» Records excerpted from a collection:
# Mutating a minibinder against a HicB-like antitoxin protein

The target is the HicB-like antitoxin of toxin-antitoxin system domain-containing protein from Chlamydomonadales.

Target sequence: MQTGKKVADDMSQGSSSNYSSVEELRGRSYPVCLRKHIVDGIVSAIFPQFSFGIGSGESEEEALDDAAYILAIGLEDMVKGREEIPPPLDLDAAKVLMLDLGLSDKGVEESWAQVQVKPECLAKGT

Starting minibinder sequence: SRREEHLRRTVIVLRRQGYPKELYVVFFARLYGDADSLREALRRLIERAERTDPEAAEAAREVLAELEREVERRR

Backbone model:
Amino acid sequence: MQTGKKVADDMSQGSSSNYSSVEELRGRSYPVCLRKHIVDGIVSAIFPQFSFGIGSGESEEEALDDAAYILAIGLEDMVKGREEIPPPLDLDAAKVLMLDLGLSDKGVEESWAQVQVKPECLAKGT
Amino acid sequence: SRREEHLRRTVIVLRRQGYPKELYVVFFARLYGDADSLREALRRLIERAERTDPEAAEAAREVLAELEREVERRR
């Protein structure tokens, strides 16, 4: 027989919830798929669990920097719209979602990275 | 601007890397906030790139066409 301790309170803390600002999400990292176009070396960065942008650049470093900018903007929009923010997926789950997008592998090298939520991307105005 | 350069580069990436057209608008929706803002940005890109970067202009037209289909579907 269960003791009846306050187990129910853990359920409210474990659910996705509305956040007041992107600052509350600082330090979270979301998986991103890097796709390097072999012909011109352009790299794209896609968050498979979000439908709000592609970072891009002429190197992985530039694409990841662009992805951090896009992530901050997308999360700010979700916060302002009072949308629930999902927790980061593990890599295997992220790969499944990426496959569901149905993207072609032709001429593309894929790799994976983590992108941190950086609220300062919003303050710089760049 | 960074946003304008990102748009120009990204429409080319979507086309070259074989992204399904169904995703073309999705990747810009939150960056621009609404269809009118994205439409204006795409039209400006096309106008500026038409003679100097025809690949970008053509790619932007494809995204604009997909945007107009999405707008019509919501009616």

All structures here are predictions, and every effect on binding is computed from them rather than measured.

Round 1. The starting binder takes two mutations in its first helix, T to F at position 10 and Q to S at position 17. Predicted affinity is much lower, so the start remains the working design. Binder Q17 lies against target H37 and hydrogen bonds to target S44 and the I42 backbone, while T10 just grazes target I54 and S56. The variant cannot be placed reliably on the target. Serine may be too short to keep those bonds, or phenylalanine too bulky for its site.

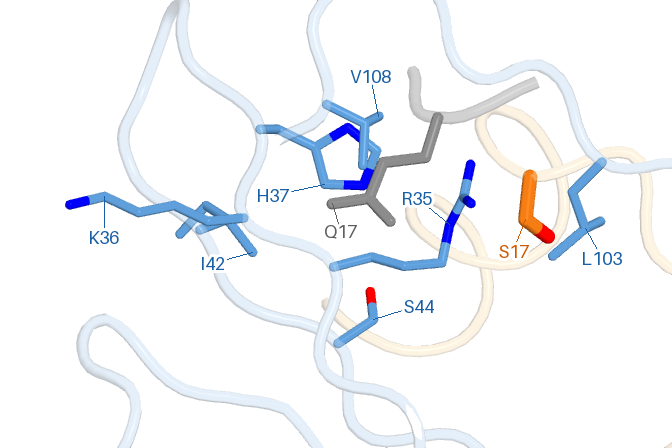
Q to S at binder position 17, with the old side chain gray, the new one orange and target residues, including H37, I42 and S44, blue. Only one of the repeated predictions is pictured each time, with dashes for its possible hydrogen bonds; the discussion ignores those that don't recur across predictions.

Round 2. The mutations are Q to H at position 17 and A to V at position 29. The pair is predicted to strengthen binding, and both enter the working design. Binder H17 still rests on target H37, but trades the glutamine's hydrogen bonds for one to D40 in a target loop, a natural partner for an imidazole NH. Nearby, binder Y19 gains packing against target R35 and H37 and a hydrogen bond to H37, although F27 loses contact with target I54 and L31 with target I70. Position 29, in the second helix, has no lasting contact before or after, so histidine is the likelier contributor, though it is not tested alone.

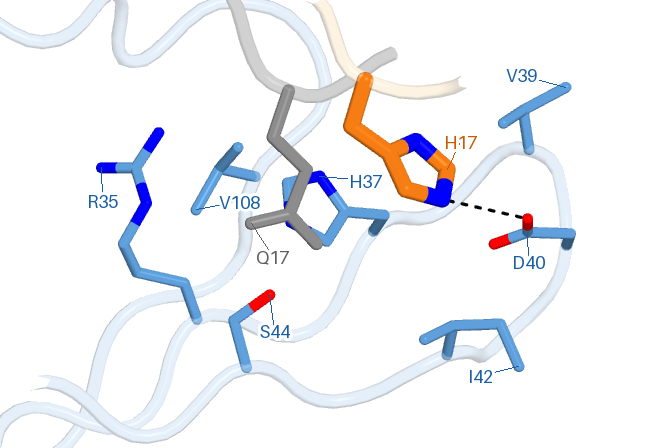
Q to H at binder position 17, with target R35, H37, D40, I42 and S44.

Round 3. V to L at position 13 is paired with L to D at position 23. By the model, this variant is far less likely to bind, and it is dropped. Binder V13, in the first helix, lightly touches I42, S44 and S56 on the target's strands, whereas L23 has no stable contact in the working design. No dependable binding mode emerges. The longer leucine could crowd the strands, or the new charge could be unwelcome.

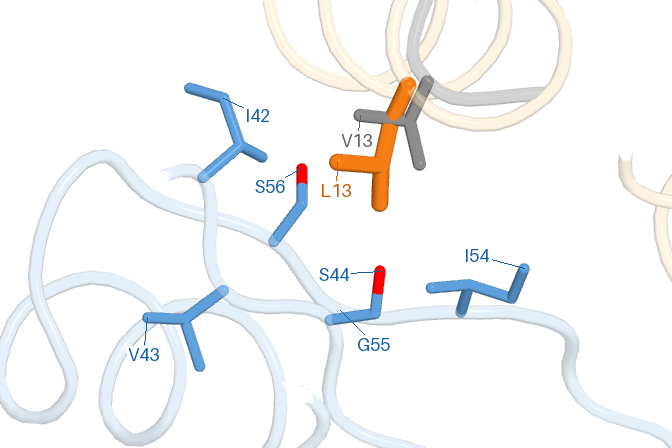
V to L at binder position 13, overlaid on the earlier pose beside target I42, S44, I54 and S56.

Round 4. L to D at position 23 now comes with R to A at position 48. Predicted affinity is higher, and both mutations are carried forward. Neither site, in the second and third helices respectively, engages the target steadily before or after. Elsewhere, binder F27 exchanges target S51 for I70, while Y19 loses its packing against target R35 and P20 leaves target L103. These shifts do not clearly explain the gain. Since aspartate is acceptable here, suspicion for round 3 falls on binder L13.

» Task details: When you copy the entries, keep every word exactly as it stands and drop any pictures.

» Result for this exercise:
# Mutating a minibinder against a HicB-like antitoxin protein

The target is the HicB-like antitoxin of toxin-antitoxin system domain-containing protein from Chlamydomonadales.

Target sequence: MQTGKKVADDMSQGSSSNYSSVEELRGRSYPVCLRKHIVDGIVSAIFPQFSFGIGSGESEEEALDDAAYILAIGLEDMVKGREEIPPPLDLDAAKVLMLDLGLSDKGVEESWAQVQVKPECLAKGT

Starting minibinder sequence: SRREEHLRRTVIVLRRQGYPKELYVVFFARLYGDADSLREALRRLIERAERTDPEAAEAAREVLAELEREVERRR

Backbone model:
Amino acid sequence: MQTGKKVADDMSQGSSSNYSSVEELRGRSYPVCLRKHIVDGIVSAIFPQFSFGIGSGESEEEALDDAAYILAIGLEDMVKGREEIPPPLDLDAAKVLMLDLGLSDKGVEESWAQVQVKPECLAKGT
Amino acid sequence: SRREEHLRRTVIVLRRQGYPKELYVVFFARLYGDADSLREALRRLIERAERTDPEAAEAAREVLAELEREVERRR
């Protein structure tokens, strides 16, 4: 027989919830798929669990920097719209979602990275 | 601007890397906030790139066409 301790309170803390600002999400990292176009070396960065942008650049470093900018903007929009923010997926789950997008592998090298939520991307105005 | 350069580069990436057209608008929706803002940005890109970067202009037209289909579907 269960003791009846306050187990129910853990359920409210474990659910996705509305956040007041992107600052509350600082330090979270979301998986991103890097796709390097072999012909011109352009790299794209896609968050498979979000439908709000592609970072891009002429190197992985530039694409990841662009992805951090896009992530901050997308999360700010979700916060302002009072949308629930999902927790980061593990890599295997992220790969499944990426496959569901149905993207072609032709001429593309894929790799994976983590992108941190950086609220300062919003303050710089760049 | 960074946003304008990102748009120009990204429409080319979507086309070259074989992204399904169904995703073309999705990747810009939150960056621009609404269809009118994205439409204006795409039209400006096309106008500026038409003679100097025809690949970008053509790619932007494809995204604009997909945007107009999405707008019509919501009616």

All structures here are predictions, and every effect on binding is computed from them rather than measured.

Round 1. The starting binder takes two mutations in its first helix, T to F at position 10 and Q to S at position 17. Predicted affinity is much lower, so the start remains the working design. Binder Q17 lies against target H37 and hydrogen bonds to target S44 and the I42 backbone, while T10 just grazes target I54 and S56. The variant cannot be placed reliably on the target. Serine may be too short to keep those bonds, or phenylalanine too bulky for its site.

Q to S at binder position 17, with the old side chain gray, the new one orange and target residues, including H37, I42 and S44, blue. Only one of the repeated predictions is pictured each time, with dashes for its possible hydrogen bonds; the discussion ignores those that don't recur across predictions.

Round 2. The mutations are Q to H at position 17 and A to V at position 29. The pair is predicted to strengthen binding, and both enter the working design. Binder H17 still rests on target H37, but trades the glutamine's hydrogen bonds for one to D40 in a target loop, a natural partner for an imidazole NH. Nearby, binder Y19 gains packing against target R35 and H37 and a hydrogen bond to H37, although F27 loses contact with target I54 and L31 with target I70. Position 29, in the second helix, has no lasting contact before or after, so histidine is the likelier contributor, though it is not tested alone.

Q to H at binder position 17, with target R35, H37, D40, I42 and S44.

Round 3. V to L at position 13 is paired with L to D at position 23. By the model, this variant is far less likely to bind, and it is dropped. Binder V13, in the first helix, lightly touches I42, S44 and S56 on the target's strands, whereas L23 has no stable contact in the working design. No dependable binding mode emerges. The longer leucine could crowd the strands, or the new charge could be unwelcome.

V to L at binder position 13, overlaid on the earlier pose beside target I42, S44, I54 and S56.

Round 4. L to D at position 23 now comes with R to A at position 48. Predicted affinity is higher, and both mutations are carried forward. Neither site, in the second and third helices respectively, engages the target steadily before or after. Elsewhere, binder F27 exchanges target S51 for I70, while Y19 loses its packing against target R35 and P20 leaves target L103. These shifts do not clearly explain the gain. Since aspartate is acceptable here, suspicion for round 3 falls on binder L13.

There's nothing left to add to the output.